The Siege of Krishnapur
by J.G. Farrell
“Things are not yet perfect, of course,’ sighed the Collector. ‘All the same, I should go so far as to say that in the long run a superior civilization such as ours is irresistible. By combining our advances in science and in morality we have so obviously found the best way of doing things. Truth cannot be resisted! Er, that’s to say, not successfully,’ the Collector added as a round shot struck the corner of the roof and toppled one of the pillars of the verandah” ― J.G. Farrell
Set in India, 1857, during the Great Mutiny, this novel by J. G. Farrell is both a mighty work of historical fiction and a humane study of man. Farrell has the ability to create a world filled with flawed but often sympathetic characters and that sets this novel apart from typical historical fare. He also underlays the action both subtly and with irony depicting the contrast between the civilization of science and rationality, represented by the Great Exhibition of 1851 and its' Crystal Palace, with the culture of India as seen through the eyes of their British overlords; who at this time are from the British East India Company. It is this presentation of the attitudes of the British in India that makes this as much a challenging novel of ideas as it is an historical drama.
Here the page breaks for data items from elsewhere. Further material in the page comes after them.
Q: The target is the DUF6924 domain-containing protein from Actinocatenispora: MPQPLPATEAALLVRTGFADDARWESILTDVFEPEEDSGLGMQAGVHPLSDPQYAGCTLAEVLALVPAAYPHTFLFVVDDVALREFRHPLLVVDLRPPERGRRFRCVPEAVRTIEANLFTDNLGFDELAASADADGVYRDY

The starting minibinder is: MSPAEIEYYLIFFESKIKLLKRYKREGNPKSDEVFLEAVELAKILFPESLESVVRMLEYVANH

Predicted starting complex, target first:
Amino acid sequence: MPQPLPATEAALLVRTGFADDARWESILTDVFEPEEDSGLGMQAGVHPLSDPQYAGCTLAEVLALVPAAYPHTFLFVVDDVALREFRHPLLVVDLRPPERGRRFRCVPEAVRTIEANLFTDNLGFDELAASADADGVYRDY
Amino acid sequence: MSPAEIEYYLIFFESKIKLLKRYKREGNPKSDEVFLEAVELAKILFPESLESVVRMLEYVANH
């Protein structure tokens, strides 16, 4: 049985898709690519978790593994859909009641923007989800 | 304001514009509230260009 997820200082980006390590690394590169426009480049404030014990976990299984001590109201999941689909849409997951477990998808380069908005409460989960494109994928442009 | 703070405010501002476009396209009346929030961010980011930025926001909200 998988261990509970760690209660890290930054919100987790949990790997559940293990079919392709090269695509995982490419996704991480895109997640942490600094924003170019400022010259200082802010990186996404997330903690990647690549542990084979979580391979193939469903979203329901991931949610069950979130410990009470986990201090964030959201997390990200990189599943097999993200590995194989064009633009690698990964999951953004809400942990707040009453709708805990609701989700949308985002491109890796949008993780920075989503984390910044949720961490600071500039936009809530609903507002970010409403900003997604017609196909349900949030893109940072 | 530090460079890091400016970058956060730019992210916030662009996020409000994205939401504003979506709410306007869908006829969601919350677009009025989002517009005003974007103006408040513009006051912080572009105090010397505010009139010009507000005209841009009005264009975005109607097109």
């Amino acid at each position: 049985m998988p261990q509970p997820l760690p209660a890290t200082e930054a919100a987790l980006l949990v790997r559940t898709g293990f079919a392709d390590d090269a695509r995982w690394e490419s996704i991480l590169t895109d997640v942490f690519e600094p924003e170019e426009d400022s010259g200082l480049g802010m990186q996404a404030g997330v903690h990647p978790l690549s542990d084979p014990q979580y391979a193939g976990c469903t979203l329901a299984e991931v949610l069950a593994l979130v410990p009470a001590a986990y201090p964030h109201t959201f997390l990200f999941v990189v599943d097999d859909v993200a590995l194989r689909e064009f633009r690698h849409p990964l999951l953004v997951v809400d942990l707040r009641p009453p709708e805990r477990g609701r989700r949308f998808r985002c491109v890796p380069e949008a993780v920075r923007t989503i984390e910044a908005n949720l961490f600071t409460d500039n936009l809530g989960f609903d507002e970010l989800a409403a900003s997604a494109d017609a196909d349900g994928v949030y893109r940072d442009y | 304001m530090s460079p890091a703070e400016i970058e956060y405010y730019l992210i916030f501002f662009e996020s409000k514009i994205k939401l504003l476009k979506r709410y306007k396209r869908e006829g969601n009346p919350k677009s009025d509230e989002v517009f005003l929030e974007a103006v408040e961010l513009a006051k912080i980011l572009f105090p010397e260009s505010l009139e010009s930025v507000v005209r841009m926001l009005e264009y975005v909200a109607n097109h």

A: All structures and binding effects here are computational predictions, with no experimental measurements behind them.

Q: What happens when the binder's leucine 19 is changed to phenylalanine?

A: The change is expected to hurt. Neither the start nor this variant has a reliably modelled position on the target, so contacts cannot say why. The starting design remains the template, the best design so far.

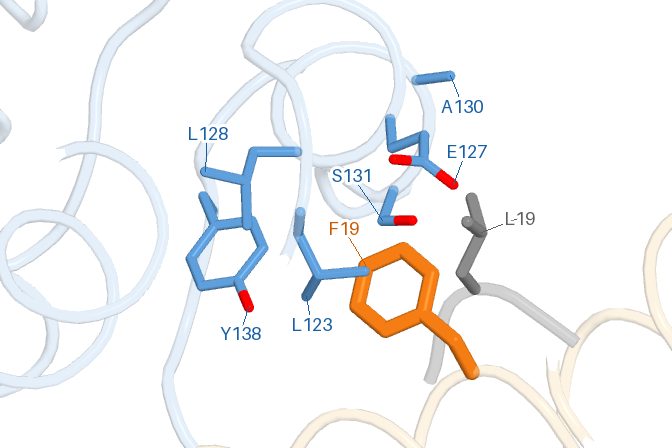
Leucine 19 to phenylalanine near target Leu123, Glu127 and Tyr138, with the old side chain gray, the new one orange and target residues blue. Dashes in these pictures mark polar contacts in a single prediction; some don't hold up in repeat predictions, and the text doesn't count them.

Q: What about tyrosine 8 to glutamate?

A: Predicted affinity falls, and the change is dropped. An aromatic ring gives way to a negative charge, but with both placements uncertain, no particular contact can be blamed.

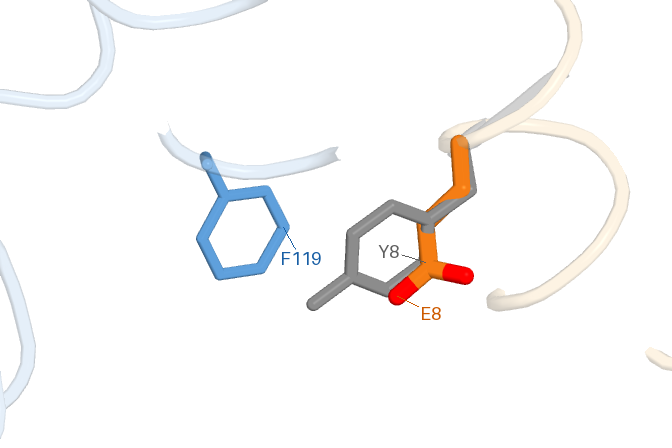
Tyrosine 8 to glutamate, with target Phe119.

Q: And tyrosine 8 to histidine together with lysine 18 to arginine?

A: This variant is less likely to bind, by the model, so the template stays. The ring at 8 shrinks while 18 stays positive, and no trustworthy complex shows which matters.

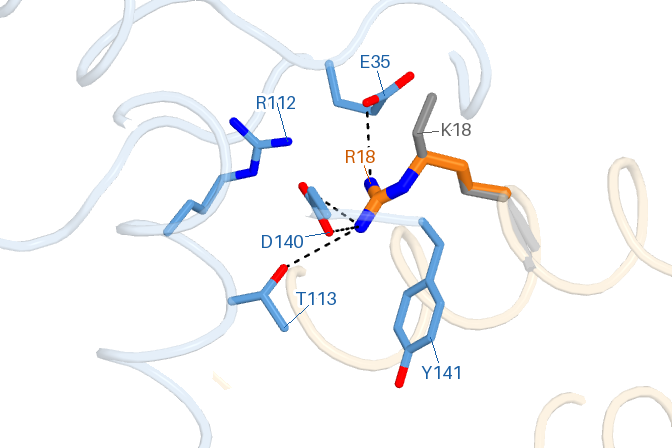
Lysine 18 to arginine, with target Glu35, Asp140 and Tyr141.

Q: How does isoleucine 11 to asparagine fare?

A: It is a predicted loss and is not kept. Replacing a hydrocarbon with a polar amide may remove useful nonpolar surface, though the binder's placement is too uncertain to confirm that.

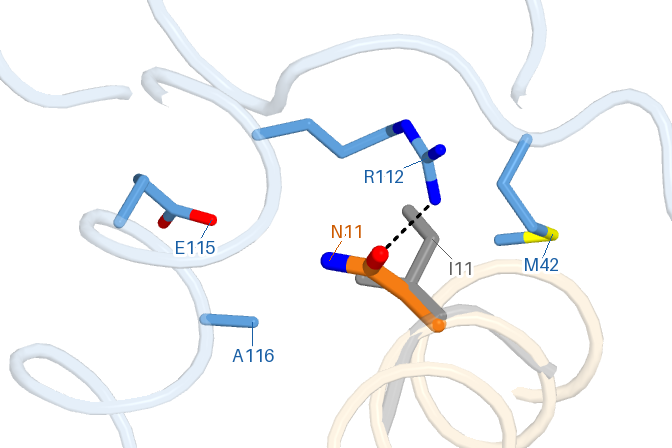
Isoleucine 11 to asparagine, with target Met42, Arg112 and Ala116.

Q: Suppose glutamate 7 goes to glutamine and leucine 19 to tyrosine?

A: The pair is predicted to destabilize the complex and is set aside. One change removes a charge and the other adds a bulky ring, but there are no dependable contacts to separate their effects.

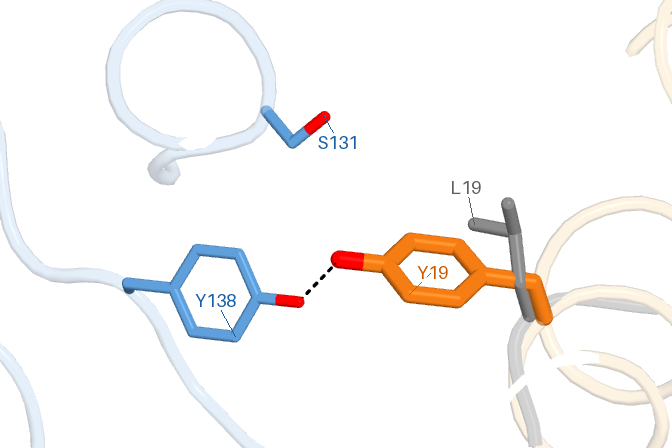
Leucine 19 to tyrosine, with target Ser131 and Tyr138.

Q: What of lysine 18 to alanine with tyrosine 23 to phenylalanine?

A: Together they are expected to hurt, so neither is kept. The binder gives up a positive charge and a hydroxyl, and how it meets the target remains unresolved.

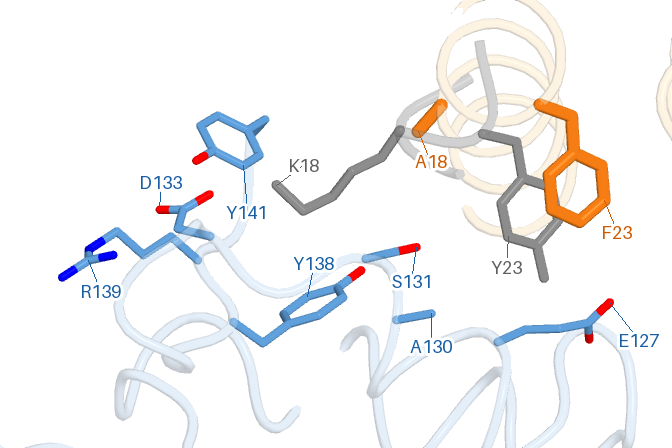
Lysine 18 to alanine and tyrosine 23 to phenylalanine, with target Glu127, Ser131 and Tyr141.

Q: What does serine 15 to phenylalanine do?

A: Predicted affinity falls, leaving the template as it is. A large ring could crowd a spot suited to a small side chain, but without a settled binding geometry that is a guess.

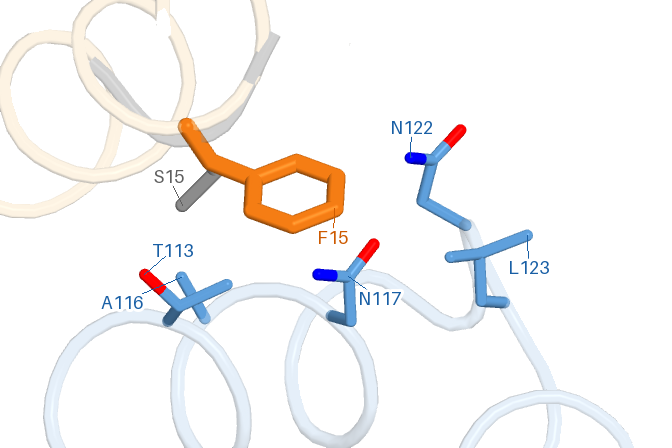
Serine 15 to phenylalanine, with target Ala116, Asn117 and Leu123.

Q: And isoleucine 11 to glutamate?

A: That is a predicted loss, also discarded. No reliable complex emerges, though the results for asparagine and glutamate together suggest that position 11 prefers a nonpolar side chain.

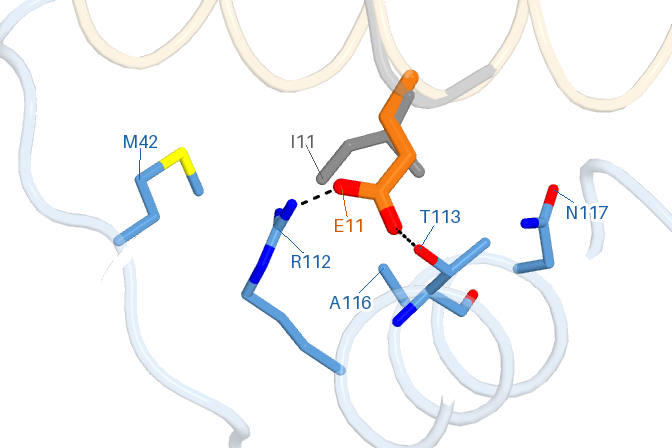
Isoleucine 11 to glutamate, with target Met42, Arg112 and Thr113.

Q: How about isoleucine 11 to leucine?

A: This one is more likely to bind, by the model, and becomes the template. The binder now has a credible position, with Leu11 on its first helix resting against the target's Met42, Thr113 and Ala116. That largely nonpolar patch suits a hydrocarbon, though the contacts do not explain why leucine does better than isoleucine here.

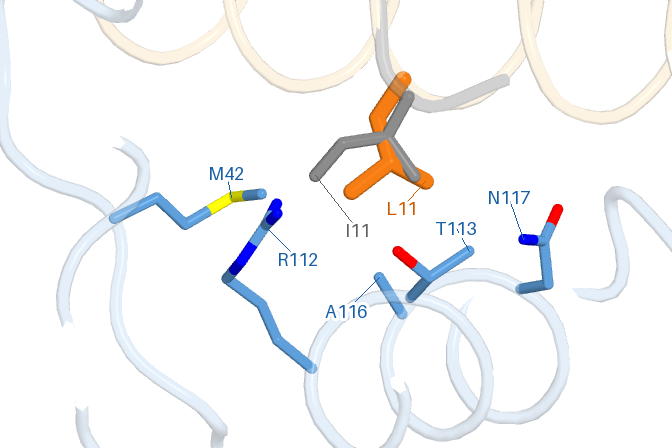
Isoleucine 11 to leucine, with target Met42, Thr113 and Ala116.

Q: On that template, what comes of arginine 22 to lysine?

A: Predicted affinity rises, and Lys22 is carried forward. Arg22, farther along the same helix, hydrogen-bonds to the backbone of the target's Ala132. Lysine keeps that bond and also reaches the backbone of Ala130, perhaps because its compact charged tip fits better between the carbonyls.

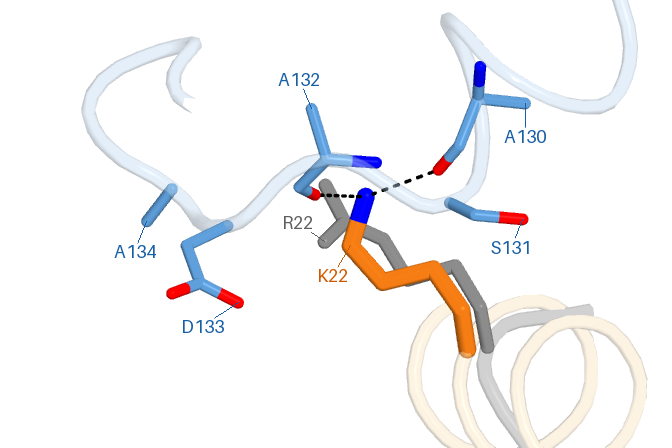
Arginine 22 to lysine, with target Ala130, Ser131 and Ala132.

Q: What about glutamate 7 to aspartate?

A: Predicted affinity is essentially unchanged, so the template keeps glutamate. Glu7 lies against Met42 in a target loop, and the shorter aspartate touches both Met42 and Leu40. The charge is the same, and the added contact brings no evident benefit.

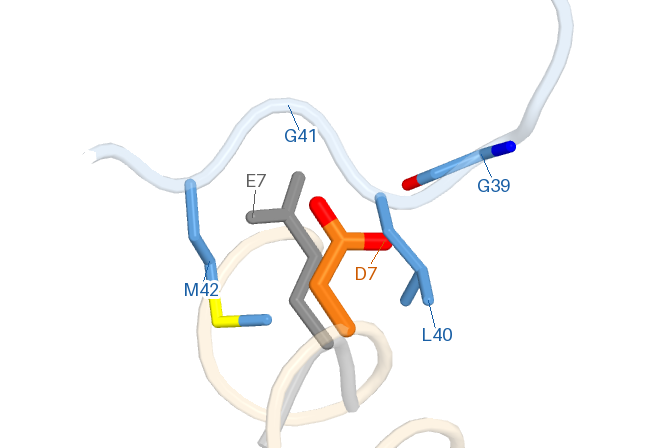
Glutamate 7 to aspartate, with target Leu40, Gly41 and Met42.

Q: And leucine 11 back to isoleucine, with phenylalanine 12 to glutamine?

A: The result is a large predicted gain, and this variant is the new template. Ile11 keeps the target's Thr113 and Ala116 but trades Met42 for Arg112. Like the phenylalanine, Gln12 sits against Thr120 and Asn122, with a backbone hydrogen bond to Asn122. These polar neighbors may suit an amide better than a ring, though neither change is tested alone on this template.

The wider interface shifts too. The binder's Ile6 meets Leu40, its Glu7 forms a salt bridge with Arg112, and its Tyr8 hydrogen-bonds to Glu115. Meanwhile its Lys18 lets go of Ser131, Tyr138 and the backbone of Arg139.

The action takes place during the period of unrest that leads to the end of the control of the Company with battle sequences during the siege by the Sepoys that are riveting, but do not detract from more abstract discussions of theology, philosophy and medicine. Ultimately the British in Krishnapur are faced with a battle for their lives against multiple attackers; disease in the form of Cholera, starvation and the Sepoys. All the while, the novel seems to overflow with wit, tenderness, satire and the whole of humanity. As told in a very readable style with both irony and humor by J. G. Farrell this is one of the best historical novels I have had the pleasure to read.